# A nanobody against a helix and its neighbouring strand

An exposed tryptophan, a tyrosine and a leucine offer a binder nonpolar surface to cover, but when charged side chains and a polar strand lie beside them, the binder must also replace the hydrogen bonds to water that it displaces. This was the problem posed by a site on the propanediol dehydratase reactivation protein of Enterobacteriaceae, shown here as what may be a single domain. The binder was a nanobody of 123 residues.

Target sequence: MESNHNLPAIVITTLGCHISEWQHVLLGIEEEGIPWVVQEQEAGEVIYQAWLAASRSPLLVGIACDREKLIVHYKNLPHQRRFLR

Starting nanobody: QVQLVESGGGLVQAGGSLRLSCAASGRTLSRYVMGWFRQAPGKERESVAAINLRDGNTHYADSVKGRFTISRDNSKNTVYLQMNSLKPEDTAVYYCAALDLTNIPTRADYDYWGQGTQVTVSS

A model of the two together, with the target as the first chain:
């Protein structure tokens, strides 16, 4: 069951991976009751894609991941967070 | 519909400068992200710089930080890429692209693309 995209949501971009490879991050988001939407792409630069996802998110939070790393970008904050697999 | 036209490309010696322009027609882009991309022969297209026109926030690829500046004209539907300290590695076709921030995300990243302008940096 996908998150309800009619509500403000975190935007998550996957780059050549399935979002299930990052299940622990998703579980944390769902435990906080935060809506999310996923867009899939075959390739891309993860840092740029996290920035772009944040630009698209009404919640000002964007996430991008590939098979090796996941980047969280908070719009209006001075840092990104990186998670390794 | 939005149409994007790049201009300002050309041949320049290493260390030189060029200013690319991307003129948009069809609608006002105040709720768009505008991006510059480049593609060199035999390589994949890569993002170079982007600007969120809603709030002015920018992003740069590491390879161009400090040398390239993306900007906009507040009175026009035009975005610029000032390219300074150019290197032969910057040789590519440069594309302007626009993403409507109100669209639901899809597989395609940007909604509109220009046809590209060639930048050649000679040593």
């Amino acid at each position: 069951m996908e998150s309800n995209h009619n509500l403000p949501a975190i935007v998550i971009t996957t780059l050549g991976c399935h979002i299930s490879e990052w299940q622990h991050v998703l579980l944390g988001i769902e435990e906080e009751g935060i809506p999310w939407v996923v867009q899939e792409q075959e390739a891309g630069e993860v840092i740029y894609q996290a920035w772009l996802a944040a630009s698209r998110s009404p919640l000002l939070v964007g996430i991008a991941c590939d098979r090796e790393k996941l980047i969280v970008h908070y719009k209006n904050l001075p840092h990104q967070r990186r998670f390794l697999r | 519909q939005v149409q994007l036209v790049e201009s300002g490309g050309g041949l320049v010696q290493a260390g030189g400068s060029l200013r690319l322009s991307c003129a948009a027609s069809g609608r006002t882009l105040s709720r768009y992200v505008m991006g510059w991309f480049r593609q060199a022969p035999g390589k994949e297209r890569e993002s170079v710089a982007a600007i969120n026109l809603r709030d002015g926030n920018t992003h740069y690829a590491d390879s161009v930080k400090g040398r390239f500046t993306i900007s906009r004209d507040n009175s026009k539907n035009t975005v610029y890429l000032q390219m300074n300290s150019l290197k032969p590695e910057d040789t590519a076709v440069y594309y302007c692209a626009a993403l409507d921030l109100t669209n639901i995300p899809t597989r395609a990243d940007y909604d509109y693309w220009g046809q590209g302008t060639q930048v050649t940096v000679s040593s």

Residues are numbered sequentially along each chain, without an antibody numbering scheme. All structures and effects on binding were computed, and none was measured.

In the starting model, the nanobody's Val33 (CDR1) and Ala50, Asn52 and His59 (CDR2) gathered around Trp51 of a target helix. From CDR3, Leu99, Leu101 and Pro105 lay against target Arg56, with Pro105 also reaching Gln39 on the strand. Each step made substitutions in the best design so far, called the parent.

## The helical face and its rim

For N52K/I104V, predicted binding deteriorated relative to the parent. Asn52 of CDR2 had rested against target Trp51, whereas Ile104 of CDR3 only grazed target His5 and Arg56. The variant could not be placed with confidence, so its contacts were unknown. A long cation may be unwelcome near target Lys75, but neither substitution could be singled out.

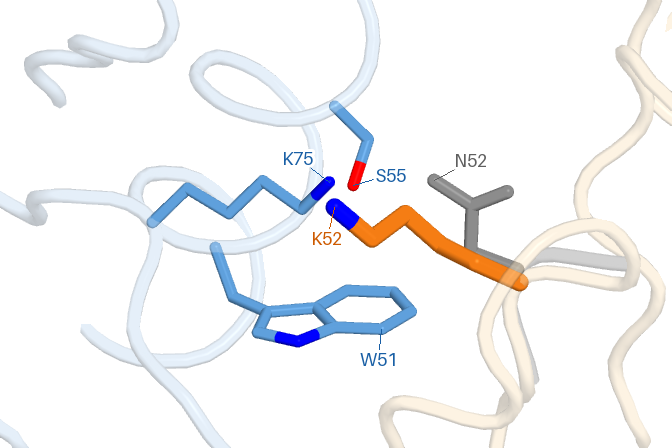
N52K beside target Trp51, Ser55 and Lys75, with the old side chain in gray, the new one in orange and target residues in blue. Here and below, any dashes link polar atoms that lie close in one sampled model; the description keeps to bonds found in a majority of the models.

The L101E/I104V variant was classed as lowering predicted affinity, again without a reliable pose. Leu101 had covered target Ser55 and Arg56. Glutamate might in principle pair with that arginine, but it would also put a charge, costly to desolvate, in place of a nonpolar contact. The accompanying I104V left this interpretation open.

******

Task goal
Which lines in the records contain the word "helix"? Copy each one.

Problem solution
# A nanobody against a helix and its neighbouring strand
In the starting model, the nanobody's Val33 (CDR1) and Ala50, Asn52 and His59 (CDR2) gathered around Trp51 of a target helix. From CDR3, Leu99, Leu101 and Pro105 lay against target Arg56, with Pro105 also reaching Gln39 on the strand. Each step made substitutions in the best design so far, called the parent.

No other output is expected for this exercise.